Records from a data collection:
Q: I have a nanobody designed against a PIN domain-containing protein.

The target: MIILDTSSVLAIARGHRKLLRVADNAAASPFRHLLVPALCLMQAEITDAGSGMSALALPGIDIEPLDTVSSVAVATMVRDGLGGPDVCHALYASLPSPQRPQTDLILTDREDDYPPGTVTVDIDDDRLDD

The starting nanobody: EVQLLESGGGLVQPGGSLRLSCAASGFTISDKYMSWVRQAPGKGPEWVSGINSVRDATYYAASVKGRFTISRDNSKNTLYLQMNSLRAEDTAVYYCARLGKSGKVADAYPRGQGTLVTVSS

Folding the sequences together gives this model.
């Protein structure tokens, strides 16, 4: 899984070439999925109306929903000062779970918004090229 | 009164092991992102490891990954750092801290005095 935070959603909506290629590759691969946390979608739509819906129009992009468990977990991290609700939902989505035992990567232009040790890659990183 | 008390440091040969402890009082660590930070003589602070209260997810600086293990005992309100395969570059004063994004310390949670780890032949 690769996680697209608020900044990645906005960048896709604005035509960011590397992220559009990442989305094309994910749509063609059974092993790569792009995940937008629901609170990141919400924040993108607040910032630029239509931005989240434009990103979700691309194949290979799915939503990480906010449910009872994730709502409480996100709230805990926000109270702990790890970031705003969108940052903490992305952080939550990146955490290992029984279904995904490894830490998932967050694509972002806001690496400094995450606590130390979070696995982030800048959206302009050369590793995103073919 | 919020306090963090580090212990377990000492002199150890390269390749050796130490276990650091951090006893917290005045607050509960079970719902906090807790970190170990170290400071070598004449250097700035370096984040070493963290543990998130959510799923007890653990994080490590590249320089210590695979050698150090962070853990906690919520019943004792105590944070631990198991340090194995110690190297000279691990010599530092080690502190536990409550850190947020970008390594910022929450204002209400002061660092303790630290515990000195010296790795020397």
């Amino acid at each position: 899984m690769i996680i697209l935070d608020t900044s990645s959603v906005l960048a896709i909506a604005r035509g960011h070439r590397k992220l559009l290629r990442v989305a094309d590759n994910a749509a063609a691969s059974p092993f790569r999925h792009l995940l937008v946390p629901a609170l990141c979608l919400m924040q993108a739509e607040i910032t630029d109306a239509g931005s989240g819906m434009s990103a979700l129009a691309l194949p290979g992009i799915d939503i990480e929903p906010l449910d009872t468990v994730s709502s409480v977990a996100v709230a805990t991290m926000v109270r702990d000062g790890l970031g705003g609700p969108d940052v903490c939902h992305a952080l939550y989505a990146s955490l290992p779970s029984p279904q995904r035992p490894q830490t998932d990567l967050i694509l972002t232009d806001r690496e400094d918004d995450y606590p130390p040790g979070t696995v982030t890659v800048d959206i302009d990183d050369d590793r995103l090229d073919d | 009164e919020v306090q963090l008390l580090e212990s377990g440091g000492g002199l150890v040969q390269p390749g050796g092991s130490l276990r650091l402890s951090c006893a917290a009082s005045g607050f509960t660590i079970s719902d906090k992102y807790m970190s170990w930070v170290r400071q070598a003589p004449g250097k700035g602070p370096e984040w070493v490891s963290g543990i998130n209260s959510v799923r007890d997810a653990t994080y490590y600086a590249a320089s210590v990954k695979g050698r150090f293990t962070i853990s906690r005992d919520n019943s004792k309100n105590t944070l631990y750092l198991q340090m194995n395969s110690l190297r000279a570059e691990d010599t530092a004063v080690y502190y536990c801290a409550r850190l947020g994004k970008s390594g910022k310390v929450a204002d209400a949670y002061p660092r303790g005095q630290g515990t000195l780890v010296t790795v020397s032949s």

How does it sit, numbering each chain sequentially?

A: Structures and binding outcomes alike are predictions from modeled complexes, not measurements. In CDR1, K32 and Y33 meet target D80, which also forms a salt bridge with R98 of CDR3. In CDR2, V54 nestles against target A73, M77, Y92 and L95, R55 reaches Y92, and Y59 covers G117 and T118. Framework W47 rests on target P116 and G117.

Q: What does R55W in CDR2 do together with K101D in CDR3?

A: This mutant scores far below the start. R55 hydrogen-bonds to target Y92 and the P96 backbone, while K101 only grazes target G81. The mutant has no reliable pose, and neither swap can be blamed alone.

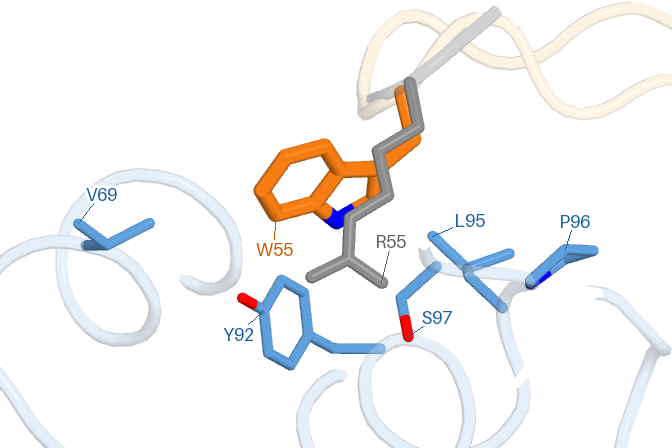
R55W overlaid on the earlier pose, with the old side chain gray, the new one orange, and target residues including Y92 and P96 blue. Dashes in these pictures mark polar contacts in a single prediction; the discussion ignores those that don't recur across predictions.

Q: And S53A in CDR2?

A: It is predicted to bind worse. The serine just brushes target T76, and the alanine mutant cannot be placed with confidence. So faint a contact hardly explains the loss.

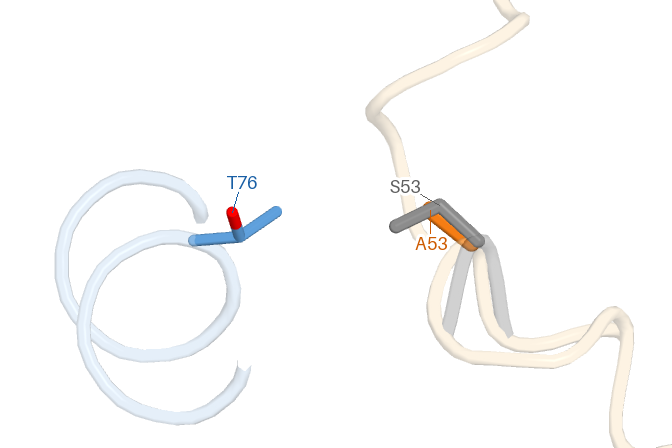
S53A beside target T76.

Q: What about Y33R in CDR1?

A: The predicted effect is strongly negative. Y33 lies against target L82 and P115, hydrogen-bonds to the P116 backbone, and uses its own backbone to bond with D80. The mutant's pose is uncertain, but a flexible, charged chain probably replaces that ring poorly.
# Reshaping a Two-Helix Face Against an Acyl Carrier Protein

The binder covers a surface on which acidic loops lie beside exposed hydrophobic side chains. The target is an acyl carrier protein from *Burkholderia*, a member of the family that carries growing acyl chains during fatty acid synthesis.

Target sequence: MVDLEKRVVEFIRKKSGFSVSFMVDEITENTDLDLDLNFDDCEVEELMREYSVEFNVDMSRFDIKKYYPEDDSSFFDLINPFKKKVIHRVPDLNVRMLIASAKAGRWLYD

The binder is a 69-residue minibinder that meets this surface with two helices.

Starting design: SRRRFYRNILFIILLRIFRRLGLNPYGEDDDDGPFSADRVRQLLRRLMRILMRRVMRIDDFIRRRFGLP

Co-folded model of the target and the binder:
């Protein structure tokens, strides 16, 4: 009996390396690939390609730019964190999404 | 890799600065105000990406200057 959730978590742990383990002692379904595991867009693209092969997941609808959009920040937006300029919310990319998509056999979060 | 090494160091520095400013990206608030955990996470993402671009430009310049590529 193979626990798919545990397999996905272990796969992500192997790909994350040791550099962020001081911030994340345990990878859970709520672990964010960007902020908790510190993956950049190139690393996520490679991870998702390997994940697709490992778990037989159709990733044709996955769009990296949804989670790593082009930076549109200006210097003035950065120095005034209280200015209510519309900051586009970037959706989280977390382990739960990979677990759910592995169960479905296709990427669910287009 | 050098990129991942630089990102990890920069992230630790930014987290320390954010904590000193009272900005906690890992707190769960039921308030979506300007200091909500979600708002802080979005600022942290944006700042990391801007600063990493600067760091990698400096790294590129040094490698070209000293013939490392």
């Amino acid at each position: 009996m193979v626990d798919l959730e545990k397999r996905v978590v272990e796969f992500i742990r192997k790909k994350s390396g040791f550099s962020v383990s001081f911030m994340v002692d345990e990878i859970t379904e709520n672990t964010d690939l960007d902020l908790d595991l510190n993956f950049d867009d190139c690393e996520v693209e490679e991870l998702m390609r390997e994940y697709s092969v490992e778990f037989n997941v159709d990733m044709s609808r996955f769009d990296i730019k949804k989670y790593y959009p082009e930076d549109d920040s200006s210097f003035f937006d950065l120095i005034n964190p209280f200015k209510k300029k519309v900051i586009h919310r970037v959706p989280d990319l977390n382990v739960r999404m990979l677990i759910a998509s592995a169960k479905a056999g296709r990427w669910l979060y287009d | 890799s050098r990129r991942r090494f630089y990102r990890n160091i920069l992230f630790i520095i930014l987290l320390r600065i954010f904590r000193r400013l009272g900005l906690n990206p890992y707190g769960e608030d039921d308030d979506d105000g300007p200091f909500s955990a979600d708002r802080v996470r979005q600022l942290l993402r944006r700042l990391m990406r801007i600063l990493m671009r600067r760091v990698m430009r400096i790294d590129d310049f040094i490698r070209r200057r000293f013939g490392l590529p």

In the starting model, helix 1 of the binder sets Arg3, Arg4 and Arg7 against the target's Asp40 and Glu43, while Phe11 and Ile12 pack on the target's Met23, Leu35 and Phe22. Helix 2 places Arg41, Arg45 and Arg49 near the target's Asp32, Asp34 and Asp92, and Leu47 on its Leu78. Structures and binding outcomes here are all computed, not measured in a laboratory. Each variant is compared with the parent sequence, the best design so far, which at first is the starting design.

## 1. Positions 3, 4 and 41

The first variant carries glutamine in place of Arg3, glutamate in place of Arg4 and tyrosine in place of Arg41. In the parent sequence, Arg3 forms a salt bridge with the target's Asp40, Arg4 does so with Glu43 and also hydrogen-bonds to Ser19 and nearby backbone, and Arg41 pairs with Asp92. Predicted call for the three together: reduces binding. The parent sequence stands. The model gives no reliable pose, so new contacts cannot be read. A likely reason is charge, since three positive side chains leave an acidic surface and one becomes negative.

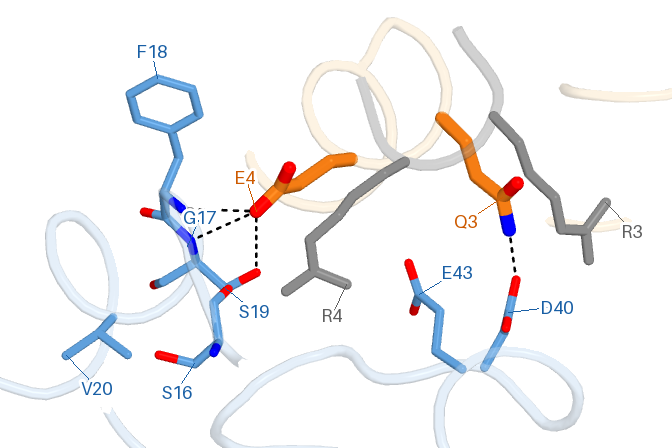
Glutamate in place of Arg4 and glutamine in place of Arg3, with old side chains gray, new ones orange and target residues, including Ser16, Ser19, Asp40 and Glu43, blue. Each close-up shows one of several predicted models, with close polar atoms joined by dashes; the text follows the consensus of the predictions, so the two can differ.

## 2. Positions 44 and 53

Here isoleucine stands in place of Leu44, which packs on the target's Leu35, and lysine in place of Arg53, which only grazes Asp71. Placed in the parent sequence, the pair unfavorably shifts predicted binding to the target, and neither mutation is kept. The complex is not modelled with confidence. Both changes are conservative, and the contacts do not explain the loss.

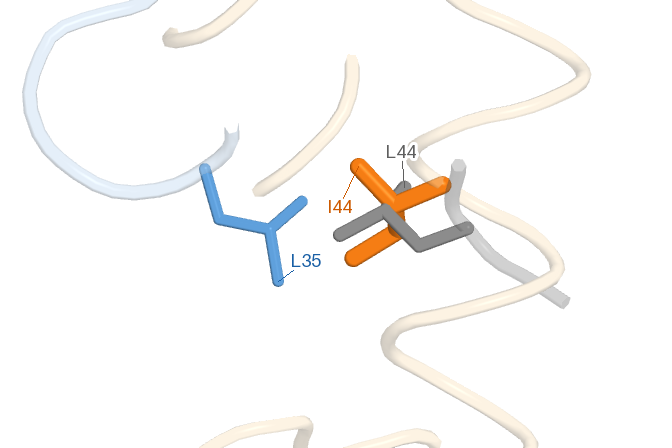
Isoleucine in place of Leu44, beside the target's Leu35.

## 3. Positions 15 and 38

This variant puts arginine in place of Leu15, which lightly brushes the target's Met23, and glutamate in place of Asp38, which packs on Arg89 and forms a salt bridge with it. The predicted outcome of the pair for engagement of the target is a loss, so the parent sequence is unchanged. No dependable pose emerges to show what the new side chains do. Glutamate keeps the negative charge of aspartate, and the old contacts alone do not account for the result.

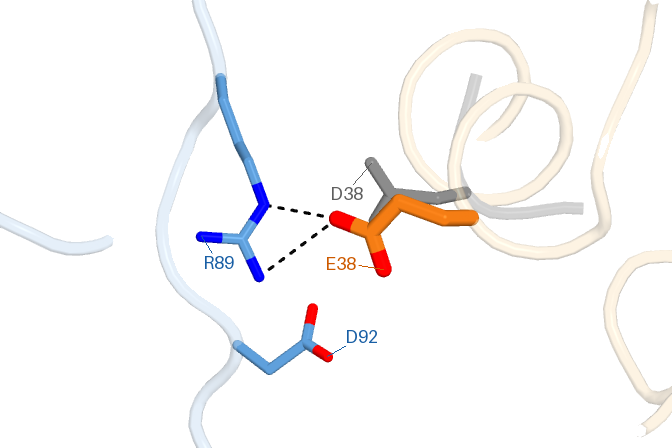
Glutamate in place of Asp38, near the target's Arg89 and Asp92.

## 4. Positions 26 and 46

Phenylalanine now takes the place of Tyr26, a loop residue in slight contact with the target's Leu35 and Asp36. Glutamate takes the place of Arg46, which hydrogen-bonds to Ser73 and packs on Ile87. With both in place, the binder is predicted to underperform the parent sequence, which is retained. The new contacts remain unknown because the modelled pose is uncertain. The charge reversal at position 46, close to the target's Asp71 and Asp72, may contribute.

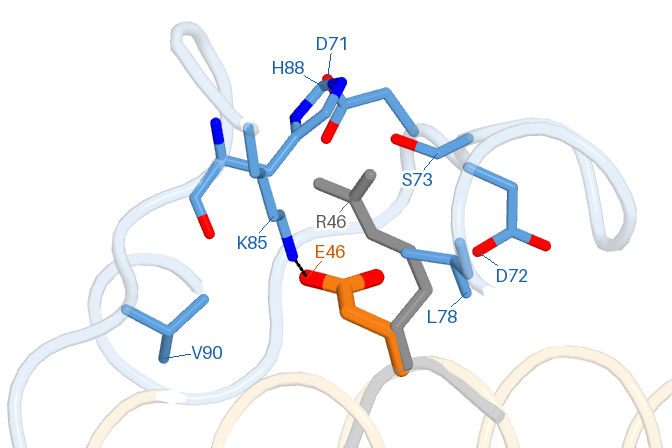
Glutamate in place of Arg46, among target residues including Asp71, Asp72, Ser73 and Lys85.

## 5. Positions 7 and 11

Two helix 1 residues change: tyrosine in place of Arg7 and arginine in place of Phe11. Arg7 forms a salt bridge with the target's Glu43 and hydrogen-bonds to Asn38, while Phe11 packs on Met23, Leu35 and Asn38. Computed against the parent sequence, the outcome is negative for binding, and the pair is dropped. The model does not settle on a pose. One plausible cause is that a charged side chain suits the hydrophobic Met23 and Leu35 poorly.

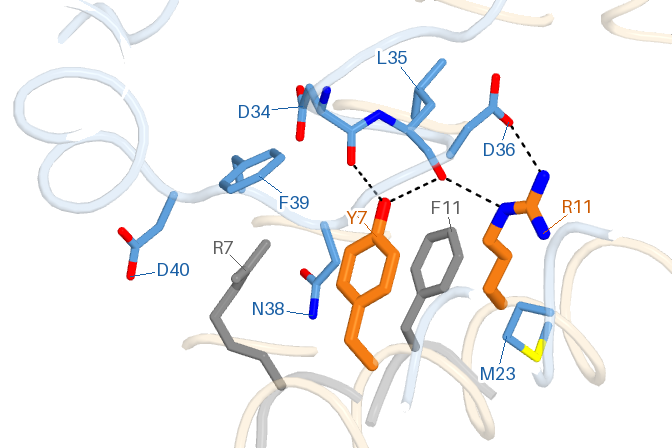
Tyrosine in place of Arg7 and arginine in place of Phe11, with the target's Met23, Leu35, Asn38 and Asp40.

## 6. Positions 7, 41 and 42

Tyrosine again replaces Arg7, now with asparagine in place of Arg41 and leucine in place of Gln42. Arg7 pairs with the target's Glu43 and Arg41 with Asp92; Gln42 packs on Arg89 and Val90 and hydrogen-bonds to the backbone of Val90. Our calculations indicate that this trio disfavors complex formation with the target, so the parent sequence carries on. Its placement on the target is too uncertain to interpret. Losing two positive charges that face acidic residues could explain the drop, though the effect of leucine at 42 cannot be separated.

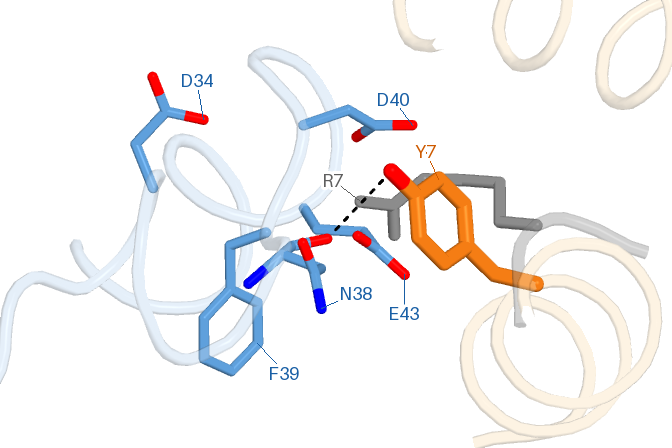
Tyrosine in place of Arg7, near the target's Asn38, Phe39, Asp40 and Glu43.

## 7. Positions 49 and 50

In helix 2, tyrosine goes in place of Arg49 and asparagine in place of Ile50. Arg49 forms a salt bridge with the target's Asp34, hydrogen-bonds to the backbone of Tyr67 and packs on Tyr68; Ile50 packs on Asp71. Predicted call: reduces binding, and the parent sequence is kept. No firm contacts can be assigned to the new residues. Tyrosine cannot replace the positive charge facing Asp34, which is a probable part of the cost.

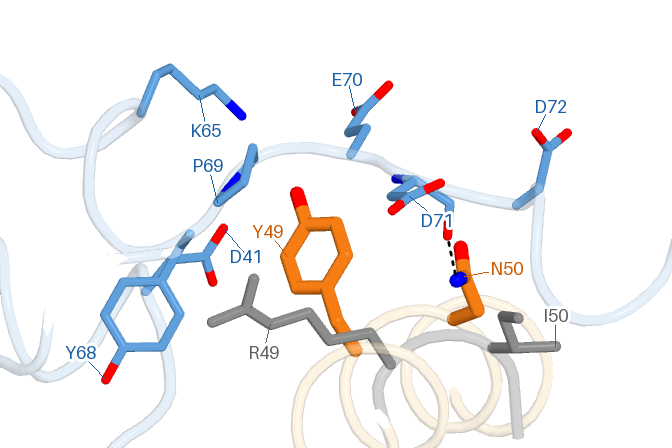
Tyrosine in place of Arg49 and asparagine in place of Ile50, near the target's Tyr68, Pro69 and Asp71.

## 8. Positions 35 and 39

PROBLEM STATEMENT - Output, from the data above, the lines from the line with "S53A beside target T76." to the line with "Co-folded model of" exactly as they stand, both ends included and nothing else.

TASK SOLUTION -
S53A beside target T76.

Q: What about Y33R in CDR1?

A: The predicted effect is strongly negative. Y33 lies against target L82 and P115, hydrogen-bonds to the P116 backbone, and uses its own backbone to bond with D80. The mutant's pose is uncertain, but a flexible, charged chain probably replaces that ring poorly.
# Reshaping a Two-Helix Face Against an Acyl Carrier Protein

The binder covers a surface on which acidic loops lie beside exposed hydrophobic side chains. The target is an acyl carrier protein from *Burkholderia*, a member of the family that carries growing acyl chains during fatty acid synthesis.

Target sequence: MVDLEKRVVEFIRKKSGFSVSFMVDEITENTDLDLDLNFDDCEVEELMREYSVEFNVDMSRFDIKKYYPEDDSSFFDLINPFKKKVIHRVPDLNVRMLIASAKAGRWLYD

The binder is a 69-residue minibinder that meets this surface with two helices.

Starting design: SRRRFYRNILFIILLRIFRRLGLNPYGEDDDDGPFSADRVRQLLRRLMRILMRRVMRIDDFIRRRFGLP

Co-folded model of the target and the binder:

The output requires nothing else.